— Так, — нахмурившись, бросил опер. — Пойдем сейчас попробуем твою трудовую выручить…
«…а потом уж поговорим», — мысленно закончил фразу Колодников и снова затосковал. И черт его дернул задержаться на перекрестке! Видел же, видел: переезжает райотдел… Ну и шел бы себе домой, придурок! Нет, нужно было опять нарваться…
Трудовую книжку выручили на удивление легко. Большеротый меланхоличный следователь, чем-то напоминающий морщинистого эксперта — того самого, что когда-то разобидел Колодникова, принял их в обстановке, максимально приближенной к боевой — среди полураспакованных ящиков и в страшной тесноте. Тем не менее, он задал Алексею несколько вопросов, касавшихся фонда и его руководителей, причем чувствовалось, что, окажись этот следователь в жерле вулкана или на крыше небоскреба, вести он себя будет так же невозмутимо и неторопливо. На вопросы его Колодников внятно ответить не смог, ибо касались они, в основном, финансовых операций. Так и не добившись толку, следователь почесал острую, как у Дуремара, лысину, вздохнул с привычным разочарованием и, найдя среди многих трудовых книжек принадлежащую специалисту по компьютерному дизайну Алексею Колодникову, ткнул пальцем в какую-то ведомость, где надлежало расписаться в получении.
Поскольку суеты и толкотни хватало на всех этажах, Геннадий Степанович предложил выйти на воздух и перекурить. Надо полагать, затевалась очередная задушевная беседа — без протокола, естественно… Я, дескать, помог тебе трудовую отбить, а ты давай в порядке благодарности рассказывай… Интересно, о чем? Вроде уже и не о чем…
— Ну теперь-то вы хоть верите, что я не врал тогда?.. — жалобно спросил Алексей, поднося оперу зажигалку.
— Теперь это неважно… — сердито помолчав, ответил тот и затянулся несколько раз подряд.
— Нет, но… — несколько растерялся Колодников. — Как это неважно? Дело-то, как я понимаю, не закрыто…
— Ты телевизор смотришь? — спросил опер.
— М-м… Иногда.
— Чаще смотри, — ворчливо посоветовал опер. — Хотя бы новости знать будешь… — Помолчал, посопел. — Заварухой этой теперь занимается ФСБ, — сообщил он сквозь зубы. — А мы — так, по мелочи, на подхвате. Вот пускай у них голова и болит… Понял, какие дела, Алексей Петрович? Если и будут тебя таскать, то уже не к нам…
— Та-ак… — холодея, вымолвил Алексей. Вот только еще контрразведки ему не хватало для полного счастья… Хотя… По сравнению с ментовкой… Тогда к чему весь этот разговор, да еще с таким дальним подходцем?
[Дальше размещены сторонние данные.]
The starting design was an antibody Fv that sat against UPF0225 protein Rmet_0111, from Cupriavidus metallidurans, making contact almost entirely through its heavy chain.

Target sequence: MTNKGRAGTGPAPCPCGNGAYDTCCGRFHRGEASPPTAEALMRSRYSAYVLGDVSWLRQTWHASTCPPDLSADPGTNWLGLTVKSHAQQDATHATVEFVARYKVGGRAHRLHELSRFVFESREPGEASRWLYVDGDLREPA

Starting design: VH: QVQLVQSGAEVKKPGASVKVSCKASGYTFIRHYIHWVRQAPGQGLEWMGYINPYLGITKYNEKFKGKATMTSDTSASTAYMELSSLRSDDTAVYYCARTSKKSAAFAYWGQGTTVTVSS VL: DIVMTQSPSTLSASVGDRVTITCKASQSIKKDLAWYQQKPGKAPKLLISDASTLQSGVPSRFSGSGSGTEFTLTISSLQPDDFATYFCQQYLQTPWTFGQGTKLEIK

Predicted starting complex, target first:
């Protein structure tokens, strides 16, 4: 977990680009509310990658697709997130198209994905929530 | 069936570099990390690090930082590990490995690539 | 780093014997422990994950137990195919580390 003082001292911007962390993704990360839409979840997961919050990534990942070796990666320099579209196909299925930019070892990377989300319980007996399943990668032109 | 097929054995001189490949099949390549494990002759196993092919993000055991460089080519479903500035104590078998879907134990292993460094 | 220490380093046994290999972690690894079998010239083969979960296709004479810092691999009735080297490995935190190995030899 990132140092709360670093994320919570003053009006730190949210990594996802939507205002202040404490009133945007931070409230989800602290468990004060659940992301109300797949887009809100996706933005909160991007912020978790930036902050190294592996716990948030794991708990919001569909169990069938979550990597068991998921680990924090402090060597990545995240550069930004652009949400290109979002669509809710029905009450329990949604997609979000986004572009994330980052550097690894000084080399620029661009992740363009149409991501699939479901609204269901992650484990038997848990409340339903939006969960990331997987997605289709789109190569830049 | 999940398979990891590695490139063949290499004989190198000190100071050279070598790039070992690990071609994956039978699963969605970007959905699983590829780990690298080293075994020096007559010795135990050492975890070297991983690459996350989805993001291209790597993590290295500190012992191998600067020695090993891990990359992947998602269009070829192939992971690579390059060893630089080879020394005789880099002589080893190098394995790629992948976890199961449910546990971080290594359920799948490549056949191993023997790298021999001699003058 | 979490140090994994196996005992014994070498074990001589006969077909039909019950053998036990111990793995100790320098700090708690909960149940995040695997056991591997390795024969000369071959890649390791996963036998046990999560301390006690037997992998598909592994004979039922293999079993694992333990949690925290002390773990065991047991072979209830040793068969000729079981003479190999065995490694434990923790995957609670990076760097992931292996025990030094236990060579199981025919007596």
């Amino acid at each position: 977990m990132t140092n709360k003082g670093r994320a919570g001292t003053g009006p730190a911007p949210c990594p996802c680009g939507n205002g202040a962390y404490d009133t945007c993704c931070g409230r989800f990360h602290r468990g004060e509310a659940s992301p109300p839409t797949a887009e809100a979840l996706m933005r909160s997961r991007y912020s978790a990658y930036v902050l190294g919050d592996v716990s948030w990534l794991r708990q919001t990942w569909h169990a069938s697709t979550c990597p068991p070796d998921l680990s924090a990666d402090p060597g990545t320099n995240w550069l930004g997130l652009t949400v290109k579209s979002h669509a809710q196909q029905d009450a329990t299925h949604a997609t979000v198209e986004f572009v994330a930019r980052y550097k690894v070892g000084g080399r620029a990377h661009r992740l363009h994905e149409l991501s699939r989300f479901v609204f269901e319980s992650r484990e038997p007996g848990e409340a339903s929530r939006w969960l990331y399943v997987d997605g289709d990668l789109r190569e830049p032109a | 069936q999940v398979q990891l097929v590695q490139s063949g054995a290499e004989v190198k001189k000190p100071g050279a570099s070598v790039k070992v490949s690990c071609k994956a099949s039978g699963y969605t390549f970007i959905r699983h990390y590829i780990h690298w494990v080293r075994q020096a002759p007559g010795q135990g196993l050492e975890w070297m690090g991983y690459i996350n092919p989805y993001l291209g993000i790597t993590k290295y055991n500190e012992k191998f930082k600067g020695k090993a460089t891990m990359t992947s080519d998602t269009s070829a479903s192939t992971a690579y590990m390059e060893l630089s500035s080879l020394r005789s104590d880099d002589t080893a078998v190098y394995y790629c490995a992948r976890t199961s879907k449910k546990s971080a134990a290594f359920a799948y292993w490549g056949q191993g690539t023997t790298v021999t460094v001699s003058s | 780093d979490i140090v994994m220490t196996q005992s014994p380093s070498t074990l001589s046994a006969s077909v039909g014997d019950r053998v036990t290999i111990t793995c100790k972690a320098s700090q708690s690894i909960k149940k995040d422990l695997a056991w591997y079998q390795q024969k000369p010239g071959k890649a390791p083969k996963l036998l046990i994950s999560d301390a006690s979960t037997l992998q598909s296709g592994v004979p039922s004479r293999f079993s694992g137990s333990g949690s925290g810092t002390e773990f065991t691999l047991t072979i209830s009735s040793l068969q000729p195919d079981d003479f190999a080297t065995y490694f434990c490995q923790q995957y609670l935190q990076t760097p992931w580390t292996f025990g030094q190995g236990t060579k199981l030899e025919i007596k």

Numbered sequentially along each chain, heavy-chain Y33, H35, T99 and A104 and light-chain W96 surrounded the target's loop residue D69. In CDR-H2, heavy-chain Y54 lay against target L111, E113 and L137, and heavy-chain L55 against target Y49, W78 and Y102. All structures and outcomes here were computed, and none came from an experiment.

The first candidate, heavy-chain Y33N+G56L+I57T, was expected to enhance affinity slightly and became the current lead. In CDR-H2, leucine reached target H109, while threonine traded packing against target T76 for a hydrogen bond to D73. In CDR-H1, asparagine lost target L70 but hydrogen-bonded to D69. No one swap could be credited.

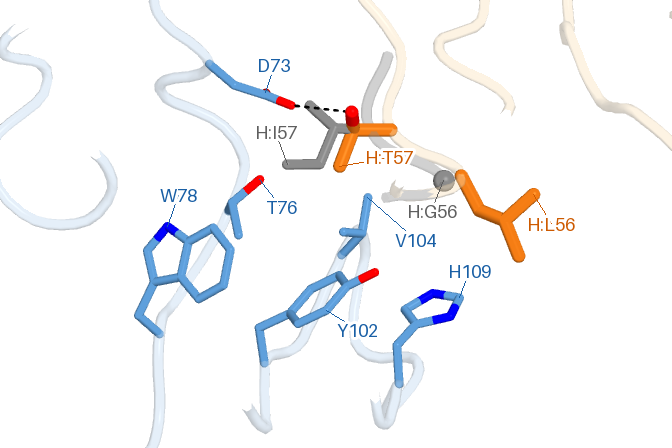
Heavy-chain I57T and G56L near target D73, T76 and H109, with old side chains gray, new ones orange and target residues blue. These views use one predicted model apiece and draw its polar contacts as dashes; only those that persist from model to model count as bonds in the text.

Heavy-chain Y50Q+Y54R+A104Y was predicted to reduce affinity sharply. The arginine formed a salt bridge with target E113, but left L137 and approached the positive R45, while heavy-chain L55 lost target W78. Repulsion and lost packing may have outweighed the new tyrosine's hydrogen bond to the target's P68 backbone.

Притормозил, подвез, помог трудовую вызволить… Только ради удовольствия перекурить с Колодниковым на пороге райотдела?
Опер поглядел на озабоченное лицо Алексея и усмехнулся.
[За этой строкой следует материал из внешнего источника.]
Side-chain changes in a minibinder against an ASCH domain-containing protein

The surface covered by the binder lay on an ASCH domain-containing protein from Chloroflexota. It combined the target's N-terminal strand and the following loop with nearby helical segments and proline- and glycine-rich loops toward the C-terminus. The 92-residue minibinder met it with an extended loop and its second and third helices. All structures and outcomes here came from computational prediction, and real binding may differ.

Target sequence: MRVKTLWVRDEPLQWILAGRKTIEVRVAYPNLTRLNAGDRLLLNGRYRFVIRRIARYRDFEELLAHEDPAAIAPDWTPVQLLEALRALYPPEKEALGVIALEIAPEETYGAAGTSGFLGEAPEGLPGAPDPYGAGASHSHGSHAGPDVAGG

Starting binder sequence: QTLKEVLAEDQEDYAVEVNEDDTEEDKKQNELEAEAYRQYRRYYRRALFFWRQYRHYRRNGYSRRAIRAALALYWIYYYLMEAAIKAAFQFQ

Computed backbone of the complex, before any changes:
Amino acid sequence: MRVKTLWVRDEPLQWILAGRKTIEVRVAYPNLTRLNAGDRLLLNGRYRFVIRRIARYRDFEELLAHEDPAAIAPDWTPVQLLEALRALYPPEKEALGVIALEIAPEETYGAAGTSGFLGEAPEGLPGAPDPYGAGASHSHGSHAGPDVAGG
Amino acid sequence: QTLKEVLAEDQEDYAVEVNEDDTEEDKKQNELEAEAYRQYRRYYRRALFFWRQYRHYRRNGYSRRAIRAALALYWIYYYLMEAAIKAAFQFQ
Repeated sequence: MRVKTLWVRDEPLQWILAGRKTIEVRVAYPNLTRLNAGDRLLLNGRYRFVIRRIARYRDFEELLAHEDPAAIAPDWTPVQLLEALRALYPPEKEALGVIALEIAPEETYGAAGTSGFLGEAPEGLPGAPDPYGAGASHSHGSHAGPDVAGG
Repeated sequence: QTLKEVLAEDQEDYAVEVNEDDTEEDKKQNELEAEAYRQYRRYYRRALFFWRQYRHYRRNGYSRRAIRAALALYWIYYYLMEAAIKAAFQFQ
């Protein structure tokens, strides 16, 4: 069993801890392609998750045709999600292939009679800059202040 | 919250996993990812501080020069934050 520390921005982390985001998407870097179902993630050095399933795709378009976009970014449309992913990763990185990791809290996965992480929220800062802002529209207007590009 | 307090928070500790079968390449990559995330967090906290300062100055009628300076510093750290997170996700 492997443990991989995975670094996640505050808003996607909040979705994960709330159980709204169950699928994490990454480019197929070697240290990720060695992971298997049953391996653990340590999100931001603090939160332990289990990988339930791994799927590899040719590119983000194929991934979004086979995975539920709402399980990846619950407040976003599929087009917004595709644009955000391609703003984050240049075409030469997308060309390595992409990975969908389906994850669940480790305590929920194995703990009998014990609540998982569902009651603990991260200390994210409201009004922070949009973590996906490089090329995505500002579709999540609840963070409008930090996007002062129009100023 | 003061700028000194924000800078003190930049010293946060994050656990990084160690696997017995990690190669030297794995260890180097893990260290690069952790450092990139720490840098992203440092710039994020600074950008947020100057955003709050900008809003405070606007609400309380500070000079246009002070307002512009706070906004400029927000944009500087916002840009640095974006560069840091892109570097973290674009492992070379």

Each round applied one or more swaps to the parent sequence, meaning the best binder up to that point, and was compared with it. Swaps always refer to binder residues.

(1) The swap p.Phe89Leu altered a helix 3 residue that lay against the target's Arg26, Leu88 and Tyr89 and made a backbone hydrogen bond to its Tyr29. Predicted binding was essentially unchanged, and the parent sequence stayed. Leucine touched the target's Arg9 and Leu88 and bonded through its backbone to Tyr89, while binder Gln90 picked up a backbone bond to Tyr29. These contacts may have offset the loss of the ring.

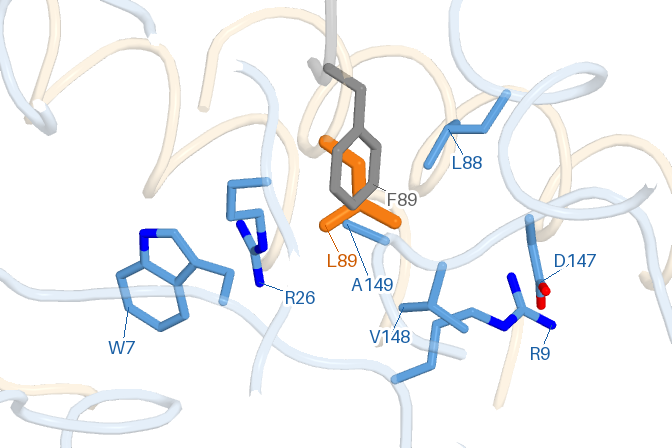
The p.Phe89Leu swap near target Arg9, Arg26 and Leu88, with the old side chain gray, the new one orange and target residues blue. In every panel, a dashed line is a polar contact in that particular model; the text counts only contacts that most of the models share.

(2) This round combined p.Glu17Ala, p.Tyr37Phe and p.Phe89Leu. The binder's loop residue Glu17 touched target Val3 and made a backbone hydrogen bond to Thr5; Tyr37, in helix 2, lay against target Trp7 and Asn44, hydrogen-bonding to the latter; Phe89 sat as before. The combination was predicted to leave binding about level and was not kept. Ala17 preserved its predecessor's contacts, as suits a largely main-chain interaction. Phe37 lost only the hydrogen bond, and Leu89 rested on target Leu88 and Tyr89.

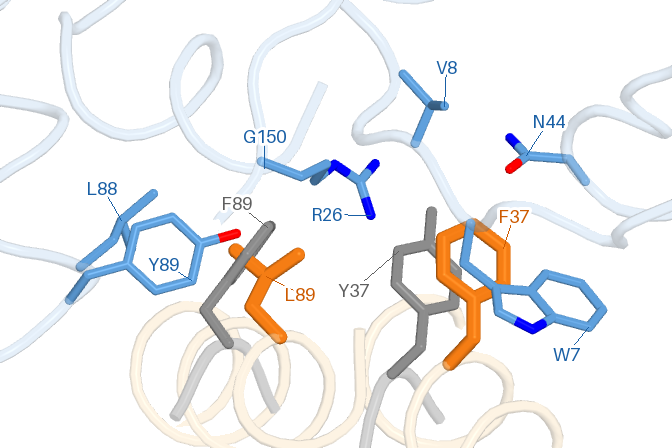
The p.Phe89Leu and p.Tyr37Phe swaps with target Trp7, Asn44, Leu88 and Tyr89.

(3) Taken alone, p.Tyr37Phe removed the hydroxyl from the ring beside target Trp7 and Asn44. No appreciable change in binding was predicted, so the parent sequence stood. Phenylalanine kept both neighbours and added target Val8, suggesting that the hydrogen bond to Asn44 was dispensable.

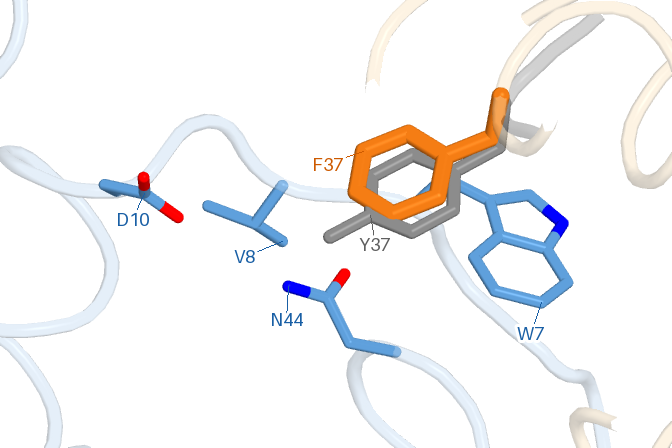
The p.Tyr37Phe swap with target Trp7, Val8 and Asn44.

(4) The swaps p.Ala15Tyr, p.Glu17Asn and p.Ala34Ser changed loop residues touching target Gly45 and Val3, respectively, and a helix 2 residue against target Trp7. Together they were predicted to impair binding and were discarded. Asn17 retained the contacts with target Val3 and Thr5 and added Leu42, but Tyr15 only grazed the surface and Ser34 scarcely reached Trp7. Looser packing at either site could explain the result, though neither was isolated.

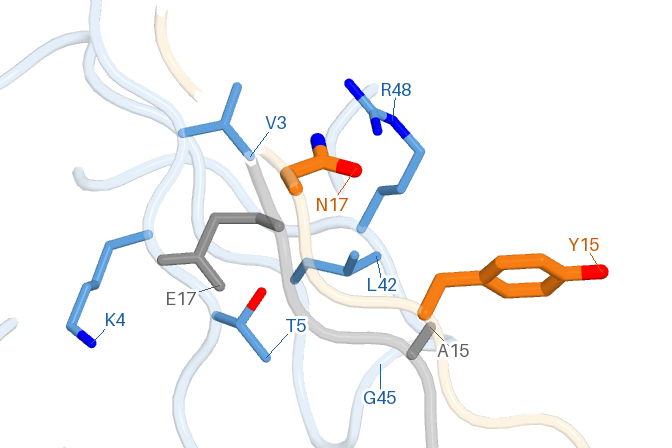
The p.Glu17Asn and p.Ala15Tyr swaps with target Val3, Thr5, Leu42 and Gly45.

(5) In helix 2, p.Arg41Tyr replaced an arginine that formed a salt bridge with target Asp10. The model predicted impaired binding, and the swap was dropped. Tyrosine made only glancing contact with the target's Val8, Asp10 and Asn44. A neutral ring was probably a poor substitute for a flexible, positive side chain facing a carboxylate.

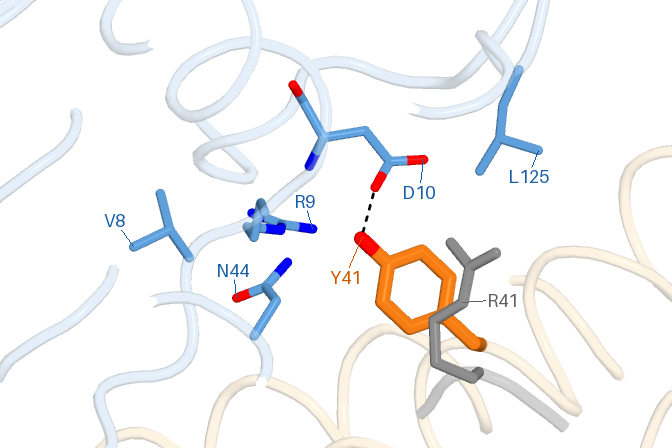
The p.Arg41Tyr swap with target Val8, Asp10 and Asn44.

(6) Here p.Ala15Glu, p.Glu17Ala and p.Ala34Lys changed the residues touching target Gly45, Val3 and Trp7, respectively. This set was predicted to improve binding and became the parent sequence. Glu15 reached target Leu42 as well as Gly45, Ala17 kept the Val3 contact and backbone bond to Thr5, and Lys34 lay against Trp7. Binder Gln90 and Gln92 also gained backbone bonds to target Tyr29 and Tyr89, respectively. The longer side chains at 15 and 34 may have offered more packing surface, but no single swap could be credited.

— Сам-то еще бежать не надумал?
— Мне-то чего бежать? — хмуро ответил тот, почти дословно повторив вчерашние слова сына. — Димка тоже свое сполна получил… Да и жена тоже… А вот вам… Вам, по-моему, прямой смысл бежать.
— А мне бежать незачем… — выговорил опер с каким-то мрачным удовлетворением. — Самое дело начинается. Еще пара недель — и будет у нас, как в Чернобыле… Все прелести сразу. И мародеры, и прочее…
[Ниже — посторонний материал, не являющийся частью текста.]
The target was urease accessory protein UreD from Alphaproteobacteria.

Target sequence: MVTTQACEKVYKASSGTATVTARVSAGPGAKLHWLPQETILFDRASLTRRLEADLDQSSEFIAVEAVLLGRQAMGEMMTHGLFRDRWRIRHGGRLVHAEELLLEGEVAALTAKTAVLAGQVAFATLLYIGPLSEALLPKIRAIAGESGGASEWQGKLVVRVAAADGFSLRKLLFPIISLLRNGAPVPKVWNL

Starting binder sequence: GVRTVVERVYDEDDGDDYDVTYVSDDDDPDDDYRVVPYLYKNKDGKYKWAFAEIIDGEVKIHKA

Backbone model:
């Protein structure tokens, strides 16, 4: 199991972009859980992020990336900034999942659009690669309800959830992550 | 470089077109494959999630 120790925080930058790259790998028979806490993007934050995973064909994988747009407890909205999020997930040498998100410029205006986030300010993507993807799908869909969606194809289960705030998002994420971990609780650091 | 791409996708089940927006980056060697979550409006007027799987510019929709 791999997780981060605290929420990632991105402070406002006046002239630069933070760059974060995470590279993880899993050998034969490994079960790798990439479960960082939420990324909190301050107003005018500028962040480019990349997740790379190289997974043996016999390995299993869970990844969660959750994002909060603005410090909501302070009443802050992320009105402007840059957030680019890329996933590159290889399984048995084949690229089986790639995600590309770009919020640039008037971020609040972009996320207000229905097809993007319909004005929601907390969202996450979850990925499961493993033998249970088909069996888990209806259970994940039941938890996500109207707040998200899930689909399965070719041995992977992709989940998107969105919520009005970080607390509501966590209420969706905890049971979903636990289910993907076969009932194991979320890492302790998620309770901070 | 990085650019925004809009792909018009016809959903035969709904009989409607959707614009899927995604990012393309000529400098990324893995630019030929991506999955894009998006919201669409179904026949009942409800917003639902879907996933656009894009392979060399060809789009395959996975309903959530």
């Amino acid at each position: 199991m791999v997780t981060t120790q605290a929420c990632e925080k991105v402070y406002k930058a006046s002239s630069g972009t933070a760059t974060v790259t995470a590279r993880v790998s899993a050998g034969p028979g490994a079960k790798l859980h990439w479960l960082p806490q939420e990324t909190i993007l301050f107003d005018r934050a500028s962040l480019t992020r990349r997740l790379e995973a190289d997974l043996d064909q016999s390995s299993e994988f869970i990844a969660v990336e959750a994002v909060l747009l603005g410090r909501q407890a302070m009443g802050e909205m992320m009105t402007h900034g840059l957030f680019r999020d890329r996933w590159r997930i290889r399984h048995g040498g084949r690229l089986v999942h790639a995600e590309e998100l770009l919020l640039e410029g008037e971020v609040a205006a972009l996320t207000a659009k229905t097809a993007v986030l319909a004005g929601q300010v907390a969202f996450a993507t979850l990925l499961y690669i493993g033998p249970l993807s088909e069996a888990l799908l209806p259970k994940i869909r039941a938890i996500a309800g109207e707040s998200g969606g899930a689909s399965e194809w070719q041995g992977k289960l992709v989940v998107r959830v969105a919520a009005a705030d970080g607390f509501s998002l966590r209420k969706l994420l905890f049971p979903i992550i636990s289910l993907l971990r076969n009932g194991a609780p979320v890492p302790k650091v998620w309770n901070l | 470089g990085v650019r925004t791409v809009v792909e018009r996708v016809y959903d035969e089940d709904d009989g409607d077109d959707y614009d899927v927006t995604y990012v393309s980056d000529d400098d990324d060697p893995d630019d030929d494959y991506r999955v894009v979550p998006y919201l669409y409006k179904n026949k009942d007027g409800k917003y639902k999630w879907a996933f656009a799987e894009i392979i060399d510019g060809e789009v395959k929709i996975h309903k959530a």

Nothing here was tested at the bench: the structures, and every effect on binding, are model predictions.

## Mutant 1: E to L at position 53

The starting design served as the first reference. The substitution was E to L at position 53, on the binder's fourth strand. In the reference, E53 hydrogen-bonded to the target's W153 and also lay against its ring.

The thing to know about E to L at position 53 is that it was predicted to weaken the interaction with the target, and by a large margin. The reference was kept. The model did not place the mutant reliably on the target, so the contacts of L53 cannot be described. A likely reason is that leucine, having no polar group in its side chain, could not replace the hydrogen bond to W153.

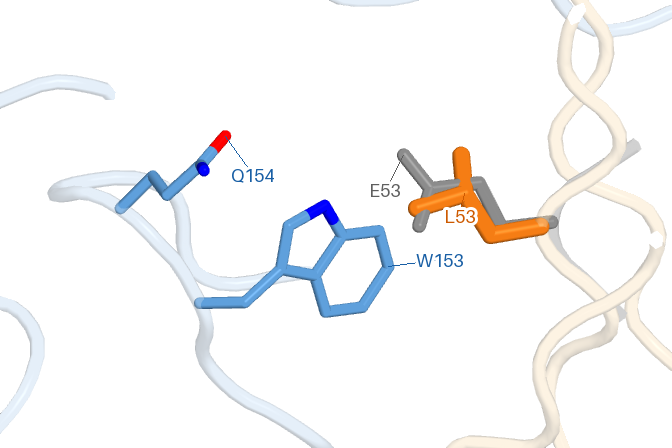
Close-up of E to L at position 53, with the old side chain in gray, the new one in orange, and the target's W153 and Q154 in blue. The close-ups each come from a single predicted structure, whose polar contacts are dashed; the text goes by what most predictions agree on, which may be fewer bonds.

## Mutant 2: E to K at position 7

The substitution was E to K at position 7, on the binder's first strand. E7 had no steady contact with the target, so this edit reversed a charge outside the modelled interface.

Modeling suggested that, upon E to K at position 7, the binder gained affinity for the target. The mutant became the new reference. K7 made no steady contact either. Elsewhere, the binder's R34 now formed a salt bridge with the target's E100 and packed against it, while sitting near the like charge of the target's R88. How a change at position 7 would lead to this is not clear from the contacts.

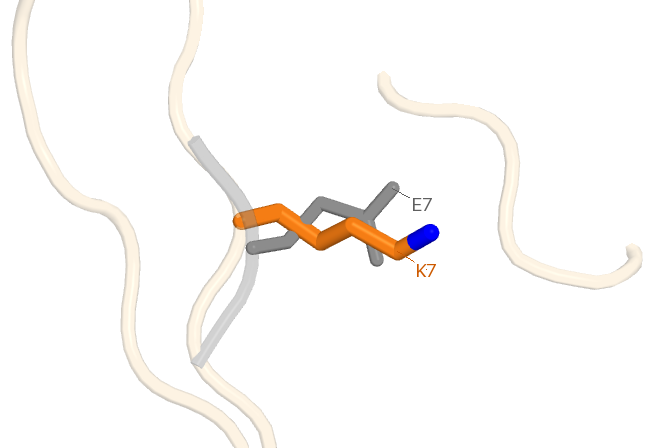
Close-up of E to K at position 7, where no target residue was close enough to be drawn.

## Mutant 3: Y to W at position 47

Вне себя Колодников с силой метнул едва до половины докуренную сигарету в бетонную урну.
— Да пойми же ты!.. — шепотом завопил он, потрясая в бессилии кулаками перед грудью. — Нельзя тебе тут оставаться! Это же самоубийство самое настоящее!.. Неужели не понимаешь? Ты же оперативный работник! Значит и руки крутил, и бил, и стрелял…
Прищурившись и словно что-то высматривая в конце улицы, опер Геннадий Степанович чуть нагнулся и раздавил окурок о край урны.
— Слышал уже, наверное, скольких у нас на пенсию разом выгнали? — неожиданно спросил он, выпрямляясь. — Хотя да, ты ж телевизор не смотришь… Всех поснимали. Генерала вон в отставку отправили… А нашу группу не тронули… Знаешь, почему? — Он искоса взглянул на Колодникова. — Потому что больше работать некому будет, если нас выгнать… А насчет самоубийства… — Опер приостановился, прикинул. — Прямой на мне смерти ничьей нет, мужик я крепкий… Да выживу, если что!..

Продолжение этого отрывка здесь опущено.